Налим, будто удовлетворенный местью, замер, оставшись вместо рыбака греться под солнцем. Вскоре прилетели две чайки, подравшись и громко разоряясь, разорвали налима на несколько кусков, давясь, сожрали рыбину без остатков, запрокидывая к небу хищные гнутые клювы.
Потом по небу поползли тяжелые тучи. Издалека донесся первый тяжелый раскат грома, похожий на полуденный выстрел пушки с бастиона Петропавловской крепости. Люди заспешили по укрытиям. Ударили по набережным монотонные сильные струи осеннего дождя, побежала по асфальту и граниту вода, смывая в Неву снасти отца Егора, так что совсем не осталось следов его присутствия на Неве. Удочки утонули, а сеть медленно расправилась из комка на воде и поплыла по реке в Финский залив.
Гроза не прекращалась до ночи.
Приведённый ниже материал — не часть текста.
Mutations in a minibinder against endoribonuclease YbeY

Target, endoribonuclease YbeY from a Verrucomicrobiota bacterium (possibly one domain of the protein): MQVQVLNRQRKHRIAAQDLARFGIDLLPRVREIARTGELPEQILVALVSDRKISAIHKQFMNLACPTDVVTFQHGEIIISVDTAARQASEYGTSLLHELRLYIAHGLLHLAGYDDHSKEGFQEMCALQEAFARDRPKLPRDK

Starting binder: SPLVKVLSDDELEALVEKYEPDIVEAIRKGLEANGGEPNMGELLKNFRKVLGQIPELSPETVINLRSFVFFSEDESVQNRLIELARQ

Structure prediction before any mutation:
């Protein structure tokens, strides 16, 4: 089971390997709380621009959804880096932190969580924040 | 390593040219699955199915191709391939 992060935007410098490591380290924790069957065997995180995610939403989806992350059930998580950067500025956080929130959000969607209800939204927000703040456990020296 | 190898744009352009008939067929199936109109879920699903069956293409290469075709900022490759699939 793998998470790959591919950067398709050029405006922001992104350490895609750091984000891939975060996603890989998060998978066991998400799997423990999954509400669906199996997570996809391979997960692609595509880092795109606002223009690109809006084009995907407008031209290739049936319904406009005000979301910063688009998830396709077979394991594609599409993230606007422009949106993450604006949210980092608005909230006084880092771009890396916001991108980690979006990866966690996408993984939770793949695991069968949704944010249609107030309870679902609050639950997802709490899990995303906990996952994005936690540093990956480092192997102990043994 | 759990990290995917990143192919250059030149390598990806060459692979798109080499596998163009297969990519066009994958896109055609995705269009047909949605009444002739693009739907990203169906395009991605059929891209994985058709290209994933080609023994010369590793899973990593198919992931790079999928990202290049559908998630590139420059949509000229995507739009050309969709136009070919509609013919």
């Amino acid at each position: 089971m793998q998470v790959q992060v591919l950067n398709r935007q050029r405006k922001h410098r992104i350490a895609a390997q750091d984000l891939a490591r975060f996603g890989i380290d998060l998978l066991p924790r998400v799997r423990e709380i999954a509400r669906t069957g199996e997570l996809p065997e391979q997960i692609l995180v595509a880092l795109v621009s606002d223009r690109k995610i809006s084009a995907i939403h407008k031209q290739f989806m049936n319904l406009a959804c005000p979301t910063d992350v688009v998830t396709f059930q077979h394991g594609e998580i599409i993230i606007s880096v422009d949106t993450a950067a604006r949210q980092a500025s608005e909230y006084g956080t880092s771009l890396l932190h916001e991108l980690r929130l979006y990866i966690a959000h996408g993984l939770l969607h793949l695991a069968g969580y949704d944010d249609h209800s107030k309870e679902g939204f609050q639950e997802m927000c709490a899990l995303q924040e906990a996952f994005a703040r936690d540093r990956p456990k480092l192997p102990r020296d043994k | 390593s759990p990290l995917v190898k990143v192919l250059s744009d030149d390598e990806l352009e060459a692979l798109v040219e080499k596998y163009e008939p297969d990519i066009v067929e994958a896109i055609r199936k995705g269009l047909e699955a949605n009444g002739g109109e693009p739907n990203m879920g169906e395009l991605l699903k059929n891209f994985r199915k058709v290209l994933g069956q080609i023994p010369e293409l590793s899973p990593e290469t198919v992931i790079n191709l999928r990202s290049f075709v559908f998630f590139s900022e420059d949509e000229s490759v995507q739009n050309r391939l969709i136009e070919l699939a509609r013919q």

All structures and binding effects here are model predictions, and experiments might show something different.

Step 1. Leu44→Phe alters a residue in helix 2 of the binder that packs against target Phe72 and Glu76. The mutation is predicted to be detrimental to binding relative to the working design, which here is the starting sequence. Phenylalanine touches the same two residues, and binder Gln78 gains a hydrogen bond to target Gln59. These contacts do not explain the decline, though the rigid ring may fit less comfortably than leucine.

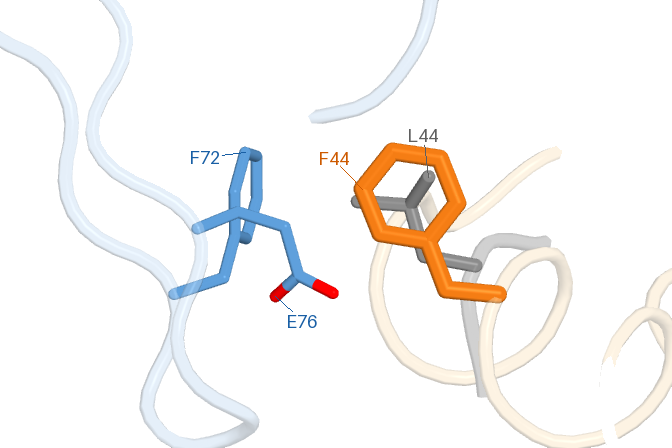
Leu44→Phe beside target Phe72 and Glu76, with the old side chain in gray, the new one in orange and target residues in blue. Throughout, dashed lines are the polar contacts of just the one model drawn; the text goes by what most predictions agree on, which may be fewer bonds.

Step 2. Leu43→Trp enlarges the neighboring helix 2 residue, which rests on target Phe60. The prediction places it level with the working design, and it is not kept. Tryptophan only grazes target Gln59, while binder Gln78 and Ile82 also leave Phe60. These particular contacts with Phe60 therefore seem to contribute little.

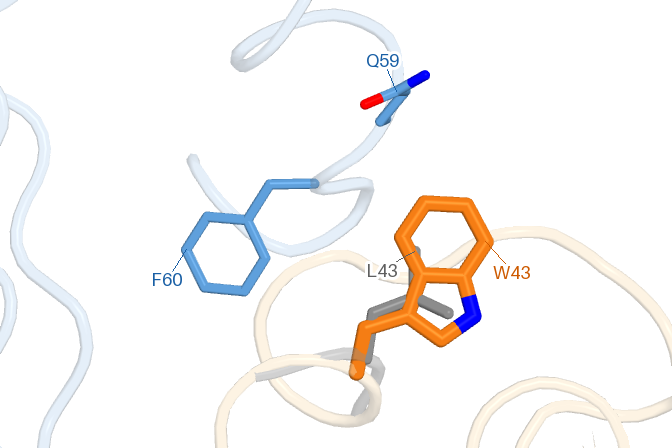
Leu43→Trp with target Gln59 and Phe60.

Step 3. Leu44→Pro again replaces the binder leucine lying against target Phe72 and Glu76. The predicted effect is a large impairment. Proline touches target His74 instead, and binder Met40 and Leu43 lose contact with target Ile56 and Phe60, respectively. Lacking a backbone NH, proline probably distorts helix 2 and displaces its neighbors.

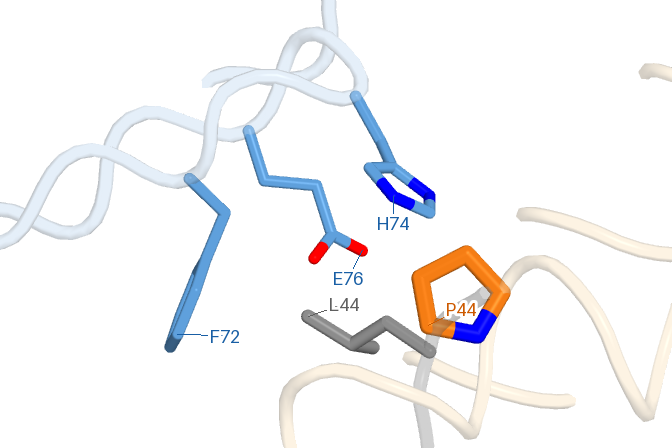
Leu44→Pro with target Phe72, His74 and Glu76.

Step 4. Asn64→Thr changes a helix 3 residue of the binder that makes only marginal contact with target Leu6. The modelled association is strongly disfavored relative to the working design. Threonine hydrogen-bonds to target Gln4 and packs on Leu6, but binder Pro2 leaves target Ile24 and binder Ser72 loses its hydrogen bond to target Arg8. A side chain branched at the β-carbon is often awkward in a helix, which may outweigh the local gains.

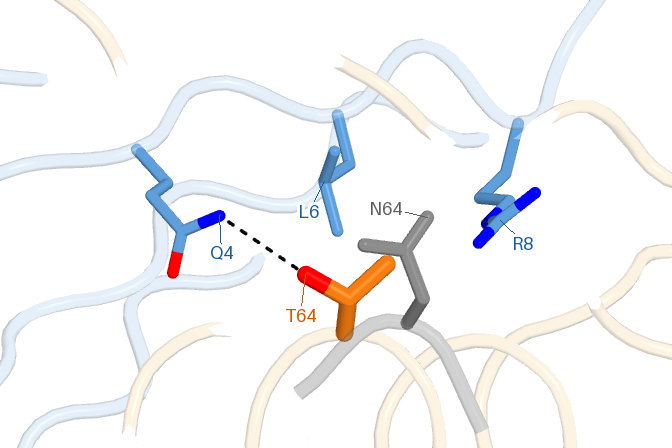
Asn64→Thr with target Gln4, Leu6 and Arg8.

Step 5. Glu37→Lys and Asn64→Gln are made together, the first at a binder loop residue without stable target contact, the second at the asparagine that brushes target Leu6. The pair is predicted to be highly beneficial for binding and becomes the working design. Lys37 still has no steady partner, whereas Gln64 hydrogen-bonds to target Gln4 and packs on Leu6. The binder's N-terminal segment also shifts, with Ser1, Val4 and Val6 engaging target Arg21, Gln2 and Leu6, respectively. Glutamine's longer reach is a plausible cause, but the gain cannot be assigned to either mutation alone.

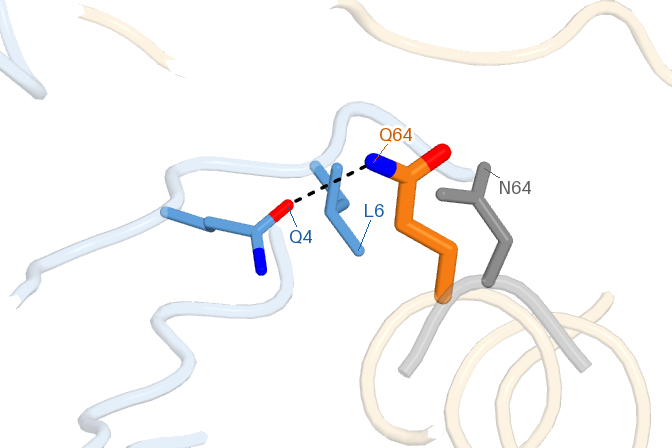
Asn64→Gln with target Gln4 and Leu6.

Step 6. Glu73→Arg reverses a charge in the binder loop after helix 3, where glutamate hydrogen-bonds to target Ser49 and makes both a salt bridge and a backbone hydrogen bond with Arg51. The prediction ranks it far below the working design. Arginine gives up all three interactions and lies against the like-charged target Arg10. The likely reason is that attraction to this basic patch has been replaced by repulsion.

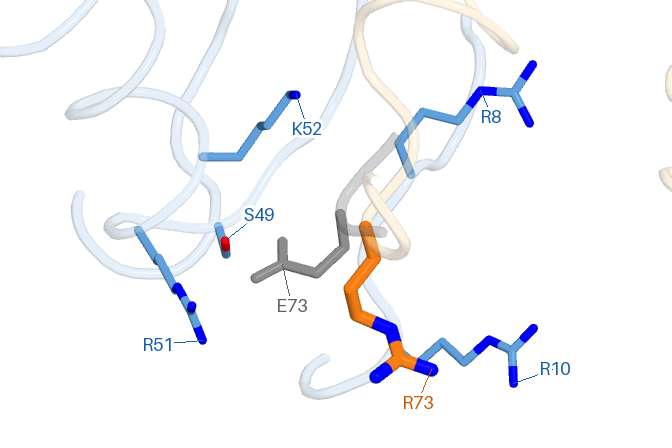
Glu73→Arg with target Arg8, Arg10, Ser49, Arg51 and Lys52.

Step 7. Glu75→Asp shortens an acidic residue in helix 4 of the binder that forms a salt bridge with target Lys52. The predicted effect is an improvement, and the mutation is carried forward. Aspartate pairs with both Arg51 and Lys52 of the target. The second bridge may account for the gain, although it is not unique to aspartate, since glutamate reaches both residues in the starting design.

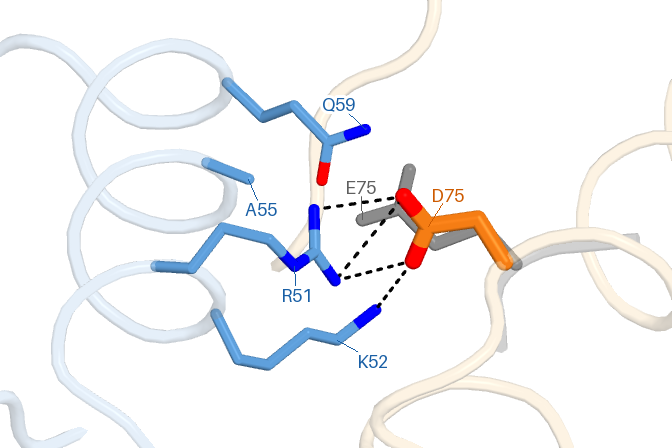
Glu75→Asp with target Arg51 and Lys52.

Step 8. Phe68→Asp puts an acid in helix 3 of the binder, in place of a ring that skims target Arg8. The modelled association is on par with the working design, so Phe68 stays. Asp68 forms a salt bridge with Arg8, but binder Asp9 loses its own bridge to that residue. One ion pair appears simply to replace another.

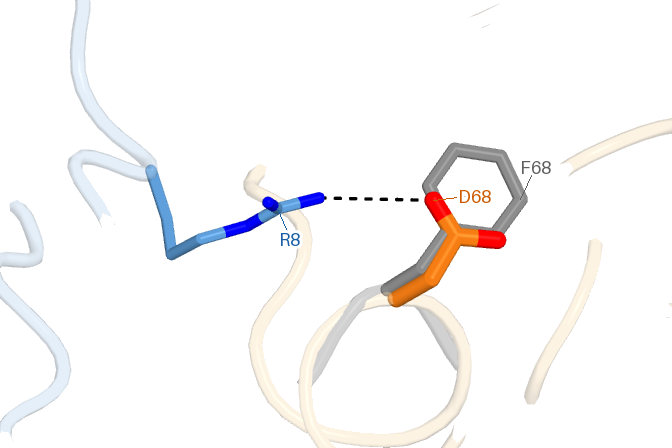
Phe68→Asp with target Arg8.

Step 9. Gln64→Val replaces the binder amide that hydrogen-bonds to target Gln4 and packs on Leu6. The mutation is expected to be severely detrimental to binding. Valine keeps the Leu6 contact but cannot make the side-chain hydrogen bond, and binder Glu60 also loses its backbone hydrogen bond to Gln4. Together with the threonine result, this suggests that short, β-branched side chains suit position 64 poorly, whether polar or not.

Егору долго пришлось сидеть на лестничной площадке третьего этажа, дожидаясь отца с рыбалки. Но тот и не думал появляться — запил с приятелями, заночевал в другом месте — так оценил его отсутствие мальчик. Вероятно, пили в коммунальной квартире и все соседи, не слыша стука мальчика (дотянуться до кнопок их звонков на двери у него не хватало роста). Вот и пришлось сидеть в подъезде: в открытое окно приносило запахи свежей юной осени, запахи речной воды и грозового воздуха. Молнии сверкали все ближе, гром раздирал небо на части прямо над их двором. Егору было страшно, но от окна он не отходил, надеясь увидеть что-нибудь интересное. Хохотал, когда мокрыми испуганными курицами мчались по лужам прохожие.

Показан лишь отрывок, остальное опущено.